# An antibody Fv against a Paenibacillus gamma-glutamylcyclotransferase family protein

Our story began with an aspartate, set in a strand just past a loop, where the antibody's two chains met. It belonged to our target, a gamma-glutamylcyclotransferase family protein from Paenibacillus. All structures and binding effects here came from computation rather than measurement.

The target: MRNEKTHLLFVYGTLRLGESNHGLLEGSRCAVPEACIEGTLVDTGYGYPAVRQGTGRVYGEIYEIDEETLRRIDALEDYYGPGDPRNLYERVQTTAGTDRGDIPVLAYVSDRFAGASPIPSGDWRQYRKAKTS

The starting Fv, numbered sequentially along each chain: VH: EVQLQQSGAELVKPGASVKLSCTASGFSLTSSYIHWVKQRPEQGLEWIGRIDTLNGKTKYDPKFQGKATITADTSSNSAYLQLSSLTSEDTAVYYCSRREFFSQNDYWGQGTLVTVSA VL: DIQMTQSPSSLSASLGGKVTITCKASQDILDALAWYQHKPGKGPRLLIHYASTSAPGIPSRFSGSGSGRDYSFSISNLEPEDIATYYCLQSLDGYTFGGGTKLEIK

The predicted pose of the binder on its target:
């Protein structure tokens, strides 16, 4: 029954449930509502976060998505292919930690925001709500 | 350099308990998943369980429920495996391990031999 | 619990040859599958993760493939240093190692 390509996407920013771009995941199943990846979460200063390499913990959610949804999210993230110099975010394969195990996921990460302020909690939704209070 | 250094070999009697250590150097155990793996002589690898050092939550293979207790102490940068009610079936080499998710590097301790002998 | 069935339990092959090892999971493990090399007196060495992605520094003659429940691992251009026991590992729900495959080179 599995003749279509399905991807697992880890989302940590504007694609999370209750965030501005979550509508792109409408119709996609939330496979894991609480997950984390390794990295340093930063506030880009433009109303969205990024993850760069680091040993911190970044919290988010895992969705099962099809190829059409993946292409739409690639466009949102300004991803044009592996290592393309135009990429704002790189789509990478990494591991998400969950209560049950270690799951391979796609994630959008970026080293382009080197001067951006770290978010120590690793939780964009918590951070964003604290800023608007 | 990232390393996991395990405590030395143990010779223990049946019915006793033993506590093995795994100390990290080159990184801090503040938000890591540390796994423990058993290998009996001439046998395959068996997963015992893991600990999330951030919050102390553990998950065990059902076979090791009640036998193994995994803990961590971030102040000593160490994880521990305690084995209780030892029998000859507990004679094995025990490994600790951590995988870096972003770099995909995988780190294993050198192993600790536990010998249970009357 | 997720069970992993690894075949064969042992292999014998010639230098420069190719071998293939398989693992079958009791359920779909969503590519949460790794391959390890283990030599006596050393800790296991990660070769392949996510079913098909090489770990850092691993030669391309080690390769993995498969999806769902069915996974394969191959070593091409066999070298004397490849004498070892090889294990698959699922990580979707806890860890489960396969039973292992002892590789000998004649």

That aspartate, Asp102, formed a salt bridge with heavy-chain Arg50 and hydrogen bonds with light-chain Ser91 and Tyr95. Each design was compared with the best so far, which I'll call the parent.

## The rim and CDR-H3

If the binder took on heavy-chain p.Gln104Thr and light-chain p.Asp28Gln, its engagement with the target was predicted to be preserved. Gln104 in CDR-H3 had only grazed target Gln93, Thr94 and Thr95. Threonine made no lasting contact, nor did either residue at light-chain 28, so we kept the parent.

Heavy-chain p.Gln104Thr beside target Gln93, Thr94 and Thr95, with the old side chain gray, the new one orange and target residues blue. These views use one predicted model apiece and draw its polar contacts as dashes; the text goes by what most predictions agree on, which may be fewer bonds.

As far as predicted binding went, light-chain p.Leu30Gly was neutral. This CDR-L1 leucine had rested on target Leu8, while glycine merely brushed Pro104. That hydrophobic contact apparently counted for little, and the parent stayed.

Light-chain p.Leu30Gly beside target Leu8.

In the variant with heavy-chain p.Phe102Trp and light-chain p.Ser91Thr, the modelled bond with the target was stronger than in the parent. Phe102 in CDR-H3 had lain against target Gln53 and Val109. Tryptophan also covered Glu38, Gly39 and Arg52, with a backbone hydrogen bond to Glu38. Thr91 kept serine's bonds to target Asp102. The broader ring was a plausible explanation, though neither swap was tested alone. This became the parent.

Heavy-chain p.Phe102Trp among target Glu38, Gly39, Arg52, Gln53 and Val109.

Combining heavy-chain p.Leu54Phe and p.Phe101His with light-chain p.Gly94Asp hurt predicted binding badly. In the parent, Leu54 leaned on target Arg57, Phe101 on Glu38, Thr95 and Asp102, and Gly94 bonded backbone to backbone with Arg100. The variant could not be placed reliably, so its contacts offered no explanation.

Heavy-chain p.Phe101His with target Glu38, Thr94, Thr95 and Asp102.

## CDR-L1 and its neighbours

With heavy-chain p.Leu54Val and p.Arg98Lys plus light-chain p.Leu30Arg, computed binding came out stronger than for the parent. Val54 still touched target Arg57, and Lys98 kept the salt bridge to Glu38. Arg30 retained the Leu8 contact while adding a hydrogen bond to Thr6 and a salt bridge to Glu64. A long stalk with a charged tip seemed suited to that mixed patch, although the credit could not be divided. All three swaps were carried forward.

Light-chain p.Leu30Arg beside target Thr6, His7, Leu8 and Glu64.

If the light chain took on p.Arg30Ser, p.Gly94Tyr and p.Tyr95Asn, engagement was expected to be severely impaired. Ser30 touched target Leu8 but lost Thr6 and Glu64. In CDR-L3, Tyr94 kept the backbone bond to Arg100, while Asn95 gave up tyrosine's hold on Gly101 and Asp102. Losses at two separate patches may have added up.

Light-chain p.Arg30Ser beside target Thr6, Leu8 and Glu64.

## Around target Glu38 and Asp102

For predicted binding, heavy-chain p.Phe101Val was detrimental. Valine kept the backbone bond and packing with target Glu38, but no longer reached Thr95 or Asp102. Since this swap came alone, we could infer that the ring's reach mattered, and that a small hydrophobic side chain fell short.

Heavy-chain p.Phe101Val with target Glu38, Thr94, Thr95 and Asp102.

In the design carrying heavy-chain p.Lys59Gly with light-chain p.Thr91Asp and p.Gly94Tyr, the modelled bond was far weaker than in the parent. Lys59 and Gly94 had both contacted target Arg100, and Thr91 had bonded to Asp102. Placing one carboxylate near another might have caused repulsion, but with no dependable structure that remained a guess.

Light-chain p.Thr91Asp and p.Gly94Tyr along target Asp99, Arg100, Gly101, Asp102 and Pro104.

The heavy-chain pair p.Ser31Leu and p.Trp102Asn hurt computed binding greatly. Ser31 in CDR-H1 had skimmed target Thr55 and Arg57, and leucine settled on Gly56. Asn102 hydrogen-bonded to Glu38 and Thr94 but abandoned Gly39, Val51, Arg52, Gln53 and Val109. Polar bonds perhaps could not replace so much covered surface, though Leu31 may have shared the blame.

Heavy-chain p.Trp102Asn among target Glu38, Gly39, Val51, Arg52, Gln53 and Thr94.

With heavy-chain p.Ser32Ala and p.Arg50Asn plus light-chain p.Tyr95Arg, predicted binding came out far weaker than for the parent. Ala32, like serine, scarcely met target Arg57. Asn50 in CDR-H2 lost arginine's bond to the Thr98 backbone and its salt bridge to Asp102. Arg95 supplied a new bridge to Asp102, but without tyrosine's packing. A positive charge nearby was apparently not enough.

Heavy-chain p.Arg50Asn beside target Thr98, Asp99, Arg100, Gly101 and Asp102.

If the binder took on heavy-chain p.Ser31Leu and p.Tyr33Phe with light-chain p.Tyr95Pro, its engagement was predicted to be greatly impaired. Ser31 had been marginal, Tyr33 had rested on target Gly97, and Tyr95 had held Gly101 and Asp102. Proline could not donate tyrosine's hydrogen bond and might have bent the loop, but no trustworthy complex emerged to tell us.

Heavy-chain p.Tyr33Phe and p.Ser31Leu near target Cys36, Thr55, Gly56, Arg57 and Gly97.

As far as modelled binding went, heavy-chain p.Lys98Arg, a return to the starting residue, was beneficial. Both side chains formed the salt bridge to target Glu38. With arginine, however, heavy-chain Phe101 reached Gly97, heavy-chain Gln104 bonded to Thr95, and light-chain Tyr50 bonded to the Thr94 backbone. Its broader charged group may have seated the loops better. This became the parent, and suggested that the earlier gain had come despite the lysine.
┄┄┄┄┄┄
§ **Brief**:
Only the lines above from the line with "Combining heavy-chain p.Leu54Phe" to the line with "## Around target Glu38 and Asp102", those two lines included, should be reproduced exactly.

§ **Exercise output**:
Combining heavy-chain p.Leu54Phe and p.Phe101His with light-chain p.Gly94Asp hurt predicted binding badly. In the parent, Leu54 leaned on target Arg57, Phe101 on Glu38, Thr95 and Asp102, and Gly94 bonded backbone to backbone with Arg100. The variant could not be placed reliably, so its contacts offered no explanation.

Heavy-chain p.Phe101His with target Glu38, Thr94, Thr95 and Asp102.

## CDR-L1 and its neighbours

With heavy-chain p.Leu54Val and p.Arg98Lys plus light-chain p.Leu30Arg, computed binding came out stronger than for the parent. Val54 still touched target Arg57, and Lys98 kept the salt bridge to Glu38. Arg30 retained the Leu8 contact while adding a hydrogen bond to Thr6 and a salt bridge to Glu64. A long stalk with a charged tip seemed suited to that mixed patch, although the credit could not be divided. All three swaps were carried forward.

Light-chain p.Leu30Arg beside target Thr6, His7, Leu8 and Glu64.

If the light chain took on p.Arg30Ser, p.Gly94Tyr and p.Tyr95Asn, engagement was expected to be severely impaired. Ser30 touched target Leu8 but lost Thr6 and Glu64. In CDR-L3, Tyr94 kept the backbone bond to Arg100, while Asn95 gave up tyrosine's hold on Gly101 and Asp102. Losses at two separate patches may have added up.

Light-chain p.Arg30Ser beside target Thr6, Leu8 and Glu64.

## Around target Glu38 and Asp102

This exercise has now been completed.